** Excerpted data follows **
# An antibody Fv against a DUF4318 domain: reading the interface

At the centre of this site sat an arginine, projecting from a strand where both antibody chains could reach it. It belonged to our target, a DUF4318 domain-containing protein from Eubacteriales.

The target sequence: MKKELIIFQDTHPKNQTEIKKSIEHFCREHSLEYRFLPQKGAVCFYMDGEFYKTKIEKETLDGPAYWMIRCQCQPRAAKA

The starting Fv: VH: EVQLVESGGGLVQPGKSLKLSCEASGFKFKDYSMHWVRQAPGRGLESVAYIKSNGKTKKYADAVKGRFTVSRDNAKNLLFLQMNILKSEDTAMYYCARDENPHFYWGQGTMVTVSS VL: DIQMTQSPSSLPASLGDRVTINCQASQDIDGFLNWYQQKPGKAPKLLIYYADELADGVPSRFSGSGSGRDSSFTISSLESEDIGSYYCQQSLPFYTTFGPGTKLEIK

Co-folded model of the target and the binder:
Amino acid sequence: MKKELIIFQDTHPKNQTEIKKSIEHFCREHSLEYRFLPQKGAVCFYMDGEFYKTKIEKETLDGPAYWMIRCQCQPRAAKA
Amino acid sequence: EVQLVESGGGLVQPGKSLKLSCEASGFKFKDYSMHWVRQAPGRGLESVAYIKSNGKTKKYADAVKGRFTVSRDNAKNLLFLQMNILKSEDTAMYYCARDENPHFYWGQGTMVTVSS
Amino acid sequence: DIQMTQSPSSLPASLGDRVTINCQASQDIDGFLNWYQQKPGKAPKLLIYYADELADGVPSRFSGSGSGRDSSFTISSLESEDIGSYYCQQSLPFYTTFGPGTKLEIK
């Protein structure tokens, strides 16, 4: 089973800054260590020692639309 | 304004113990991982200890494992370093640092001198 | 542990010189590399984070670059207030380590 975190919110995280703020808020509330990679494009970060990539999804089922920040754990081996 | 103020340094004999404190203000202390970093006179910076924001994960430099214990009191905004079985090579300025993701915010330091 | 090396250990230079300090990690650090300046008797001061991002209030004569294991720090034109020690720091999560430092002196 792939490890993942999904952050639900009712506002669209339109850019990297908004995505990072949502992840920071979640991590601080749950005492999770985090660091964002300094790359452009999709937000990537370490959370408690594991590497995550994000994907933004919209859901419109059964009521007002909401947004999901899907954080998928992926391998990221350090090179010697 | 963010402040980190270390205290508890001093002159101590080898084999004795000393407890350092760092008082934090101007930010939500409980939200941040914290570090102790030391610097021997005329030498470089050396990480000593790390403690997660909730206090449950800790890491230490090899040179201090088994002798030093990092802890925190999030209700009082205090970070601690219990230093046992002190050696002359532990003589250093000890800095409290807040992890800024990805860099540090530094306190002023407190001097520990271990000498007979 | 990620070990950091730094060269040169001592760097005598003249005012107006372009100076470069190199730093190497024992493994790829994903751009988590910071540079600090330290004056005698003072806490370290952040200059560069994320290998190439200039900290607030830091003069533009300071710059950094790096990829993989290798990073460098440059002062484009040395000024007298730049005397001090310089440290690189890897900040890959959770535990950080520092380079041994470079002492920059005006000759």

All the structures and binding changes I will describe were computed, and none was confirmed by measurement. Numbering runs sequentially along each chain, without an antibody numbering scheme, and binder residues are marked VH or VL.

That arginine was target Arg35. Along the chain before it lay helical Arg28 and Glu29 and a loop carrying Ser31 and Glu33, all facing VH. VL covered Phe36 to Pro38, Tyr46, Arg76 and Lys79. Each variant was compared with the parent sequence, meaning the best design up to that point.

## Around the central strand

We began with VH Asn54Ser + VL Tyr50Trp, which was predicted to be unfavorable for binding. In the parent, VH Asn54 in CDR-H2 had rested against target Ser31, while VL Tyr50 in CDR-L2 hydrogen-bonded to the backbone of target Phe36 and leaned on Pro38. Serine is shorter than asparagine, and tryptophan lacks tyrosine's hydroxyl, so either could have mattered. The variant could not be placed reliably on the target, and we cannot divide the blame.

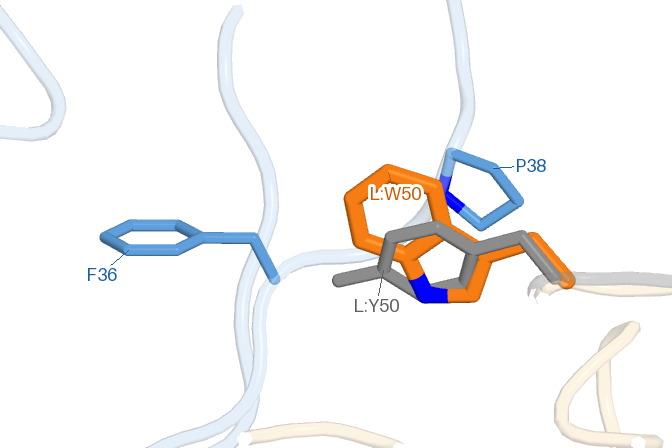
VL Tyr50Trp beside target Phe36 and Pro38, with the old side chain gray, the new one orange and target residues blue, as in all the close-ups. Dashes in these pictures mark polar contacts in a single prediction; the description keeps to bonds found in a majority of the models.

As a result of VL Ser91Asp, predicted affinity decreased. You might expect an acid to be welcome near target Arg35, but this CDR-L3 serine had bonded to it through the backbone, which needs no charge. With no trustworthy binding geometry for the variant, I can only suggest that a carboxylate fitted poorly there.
** End of Excerpted data **
■ Work to complete
Working through the entries above, copy every line in which "sequence" is found.

■ Solution
The target sequence: MKKELIIFQDTHPKNQTEIKKSIEHFCREHSLEYRFLPQKGAVCFYMDGEFYKTKIEKETLDGPAYWMIRCQCQPRAAKA
Amino acid sequence: MKKELIIFQDTHPKNQTEIKKSIEHFCREHSLEYRFLPQKGAVCFYMDGEFYKTKIEKETLDGPAYWMIRCQCQPRAAKA
Amino acid sequence: EVQLVESGGGLVQPGKSLKLSCEASGFKFKDYSMHWVRQAPGRGLESVAYIKSNGKTKKYADAVKGRFTVSRDNAKNLLFLQMNILKSEDTAMYYCARDENPHFYWGQGTMVTVSS
Amino acid sequence: DIQMTQSPSSLPASLGDRVTINCQASQDIDGFLNWYQQKPGKAPKLLIYYADELADGVPSRFSGSGSGRDSSFTISSLESEDIGSYYCQQSLPFYTTFGPGTKLEIK
That arginine was target Arg35. Along the chain before it lay helical Arg28 and Glu29 and a loop carrying Ser31 and Glu33, all facing VH. VL covered Phe36 to Pro38, Tyr46, Arg76 and Lys79. Each variant was compared with the parent sequence, meaning the best design up to that point.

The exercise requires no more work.